■ WHAT THE TASK ASKS
From the first line to the last, copy the listing exactly and omit the images.

■ RECORDS TO PROCESS
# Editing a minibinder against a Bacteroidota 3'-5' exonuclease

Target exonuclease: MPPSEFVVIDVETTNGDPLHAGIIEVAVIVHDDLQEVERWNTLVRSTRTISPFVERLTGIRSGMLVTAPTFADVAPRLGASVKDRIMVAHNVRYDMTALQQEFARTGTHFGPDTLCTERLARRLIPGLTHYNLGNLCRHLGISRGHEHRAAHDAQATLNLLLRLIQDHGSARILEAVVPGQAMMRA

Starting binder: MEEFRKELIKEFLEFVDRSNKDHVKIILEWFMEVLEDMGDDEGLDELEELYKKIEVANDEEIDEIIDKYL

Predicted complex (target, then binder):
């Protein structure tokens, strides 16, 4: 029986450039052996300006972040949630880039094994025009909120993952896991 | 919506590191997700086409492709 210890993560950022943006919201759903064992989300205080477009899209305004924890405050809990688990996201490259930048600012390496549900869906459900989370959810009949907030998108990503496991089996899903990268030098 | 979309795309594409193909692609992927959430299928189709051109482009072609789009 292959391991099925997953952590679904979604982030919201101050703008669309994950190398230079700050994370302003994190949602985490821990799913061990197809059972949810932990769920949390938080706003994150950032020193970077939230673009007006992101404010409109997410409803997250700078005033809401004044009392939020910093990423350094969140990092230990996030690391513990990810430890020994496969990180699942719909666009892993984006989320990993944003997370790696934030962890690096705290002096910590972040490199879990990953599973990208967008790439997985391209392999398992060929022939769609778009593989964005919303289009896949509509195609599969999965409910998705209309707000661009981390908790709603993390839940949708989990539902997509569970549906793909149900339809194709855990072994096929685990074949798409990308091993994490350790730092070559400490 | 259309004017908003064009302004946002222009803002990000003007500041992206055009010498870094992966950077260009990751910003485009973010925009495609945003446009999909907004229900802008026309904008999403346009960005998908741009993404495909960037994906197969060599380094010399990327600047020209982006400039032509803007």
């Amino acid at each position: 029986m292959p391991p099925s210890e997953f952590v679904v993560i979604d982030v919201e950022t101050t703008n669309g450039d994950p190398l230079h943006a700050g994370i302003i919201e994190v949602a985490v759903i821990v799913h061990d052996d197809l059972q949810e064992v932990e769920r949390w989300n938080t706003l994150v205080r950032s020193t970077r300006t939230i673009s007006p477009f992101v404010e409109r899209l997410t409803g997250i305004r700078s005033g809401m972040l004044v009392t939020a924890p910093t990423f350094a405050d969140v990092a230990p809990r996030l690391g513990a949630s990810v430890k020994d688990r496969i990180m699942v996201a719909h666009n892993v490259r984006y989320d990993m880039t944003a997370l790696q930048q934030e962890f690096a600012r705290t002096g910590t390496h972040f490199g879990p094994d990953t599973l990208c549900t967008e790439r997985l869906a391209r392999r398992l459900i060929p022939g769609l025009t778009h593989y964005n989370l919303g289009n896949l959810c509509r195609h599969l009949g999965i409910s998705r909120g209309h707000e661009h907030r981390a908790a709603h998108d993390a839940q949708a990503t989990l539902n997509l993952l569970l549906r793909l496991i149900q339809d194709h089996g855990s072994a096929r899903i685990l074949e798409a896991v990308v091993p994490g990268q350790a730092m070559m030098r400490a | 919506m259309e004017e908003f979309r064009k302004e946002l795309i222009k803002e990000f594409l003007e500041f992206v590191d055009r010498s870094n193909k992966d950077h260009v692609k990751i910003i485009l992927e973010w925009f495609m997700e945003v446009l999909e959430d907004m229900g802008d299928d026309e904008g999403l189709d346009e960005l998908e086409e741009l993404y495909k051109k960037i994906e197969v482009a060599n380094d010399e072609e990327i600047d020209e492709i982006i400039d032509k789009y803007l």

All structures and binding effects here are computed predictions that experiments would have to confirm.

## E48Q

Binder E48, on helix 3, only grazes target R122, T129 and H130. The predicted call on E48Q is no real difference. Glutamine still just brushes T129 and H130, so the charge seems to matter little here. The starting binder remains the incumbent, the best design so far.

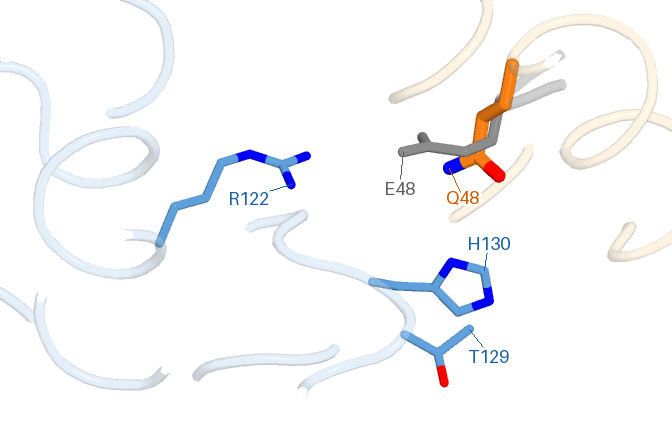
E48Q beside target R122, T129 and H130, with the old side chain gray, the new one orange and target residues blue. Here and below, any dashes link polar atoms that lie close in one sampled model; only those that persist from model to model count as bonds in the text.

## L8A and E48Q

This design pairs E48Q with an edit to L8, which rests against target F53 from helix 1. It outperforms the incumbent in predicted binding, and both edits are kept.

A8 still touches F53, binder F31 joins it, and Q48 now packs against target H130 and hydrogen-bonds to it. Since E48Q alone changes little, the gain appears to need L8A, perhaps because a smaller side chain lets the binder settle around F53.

■ TASK OUTPUT
# Editing a minibinder against a Bacteroidota 3'-5' exonuclease

Target exonuclease: MPPSEFVVIDVETTNGDPLHAGIIEVAVIVHDDLQEVERWNTLVRSTRTISPFVERLTGIRSGMLVTAPTFADVAPRLGASVKDRIMVAHNVRYDMTALQQEFARTGTHFGPDTLCTERLARRLIPGLTHYNLGNLCRHLGISRGHEHRAAHDAQATLNLLLRLIQDHGSARILEAVVPGQAMMRA

Starting binder: MEEFRKELIKEFLEFVDRSNKDHVKIILEWFMEVLEDMGDDEGLDELEELYKKIEVANDEEIDEIIDKYL

Predicted complex (target, then binder):
């Protein structure tokens, strides 16, 4: 029986450039052996300006972040949630880039094994025009909120993952896991 | 919506590191997700086409492709 210890993560950022943006919201759903064992989300205080477009899209305004924890405050809990688990996201490259930048600012390496549900869906459900989370959810009949907030998108990503496991089996899903990268030098 | 979309795309594409193909692609992927959430299928189709051109482009072609789009 292959391991099925997953952590679904979604982030919201101050703008669309994950190398230079700050994370302003994190949602985490821990799913061990197809059972949810932990769920949390938080706003994150950032020193970077939230673009007006992101404010409109997410409803997250700078005033809401004044009392939020910093990423350094969140990092230990996030690391513990990810430890020994496969990180699942719909666009892993984006989320990993944003997370790696934030962890690096705290002096910590972040490199879990990953599973990208967008790439997985391209392999398992060929022939769609778009593989964005919303289009896949509509195609599969999965409910998705209309707000661009981390908790709603993390839940949708989990539902997509569970549906793909149900339809194709855990072994096929685990074949798409990308091993994490350790730092070559400490 | 259309004017908003064009302004946002222009803002990000003007500041992206055009010498870094992966950077260009990751910003485009973010925009495609945003446009999909907004229900802008026309904008999403346009960005998908741009993404495909960037994906197969060599380094010399990327600047020209982006400039032509803007």
């Amino acid at each position: 029986m292959p391991p099925s210890e997953f952590v679904v993560i979604d982030v919201e950022t101050t703008n669309g450039d994950p190398l230079h943006a700050g994370i302003i919201e994190v949602a985490v759903i821990v799913h061990d052996d197809l059972q949810e064992v932990e769920r949390w989300n938080t706003l994150v205080r950032s020193t970077r300006t939230i673009s007006p477009f992101v404010e409109r899209l997410t409803g997250i305004r700078s005033g809401m972040l004044v009392t939020a924890p910093t990423f350094a405050d969140v990092a230990p809990r996030l690391g513990a949630s990810v430890k020994d688990r496969i990180m699942v996201a719909h666009n892993v490259r984006y989320d990993m880039t944003a997370l790696q930048q934030e962890f690096a600012r705290t002096g910590t390496h972040f490199g879990p094994d990953t599973l990208c549900t967008e790439r997985l869906a391209r392999r398992l459900i060929p022939g769609l025009t778009h593989y964005n989370l919303g289009n896949l959810c509509r195609h599969l009949g999965i409910s998705r909120g209309h707000e661009h907030r981390a908790a709603h998108d993390a839940q949708a990503t989990l539902n997509l993952l569970l549906r793909l496991i149900q339809d194709h089996g855990s072994a096929r899903i685990l074949e798409a896991v990308v091993p994490g990268q350790a730092m070559m030098r400490a | 919506m259309e004017e908003f979309r064009k302004e946002l795309i222009k803002e990000f594409l003007e500041f992206v590191d055009r010498s870094n193909k992966d950077h260009v692609k990751i910003i485009l992927e973010w925009f495609m997700e945003v446009l999909e959430d907004m229900g802008d299928d026309e904008g999403l189709d346009e960005l998908e086409e741009l993404y495909k051109k960037i994906e197969v482009a060599n380094d010399e072609e990327i600047d020209e492709i982006i400039d032509k789009y803007l």

All structures and binding effects here are computed predictions that experiments would have to confirm.

## E48Q

Binder E48, on helix 3, only grazes target R122, T129 and H130. The predicted call on E48Q is no real difference. Glutamine still just brushes T129 and H130, so the charge seems to matter little here. The starting binder remains the incumbent, the best design so far.

E48Q beside target R122, T129 and H130, with the old side chain gray, the new one orange and target residues blue. Here and below, any dashes link polar atoms that lie close in one sampled model; only those that persist from model to model count as bonds in the text.

## L8A and E48Q

This design pairs E48Q with an edit to L8, which rests against target F53 from helix 1. It outperforms the incumbent in predicted binding, and both edits are kept.

A8 still touches F53, binder F31 joins it, and Q48 now packs against target H130 and hydrogen-bonds to it. Since E48Q alone changes little, the gain appears to need L8A, perhaps because a smaller side chain lets the binder settle around F53.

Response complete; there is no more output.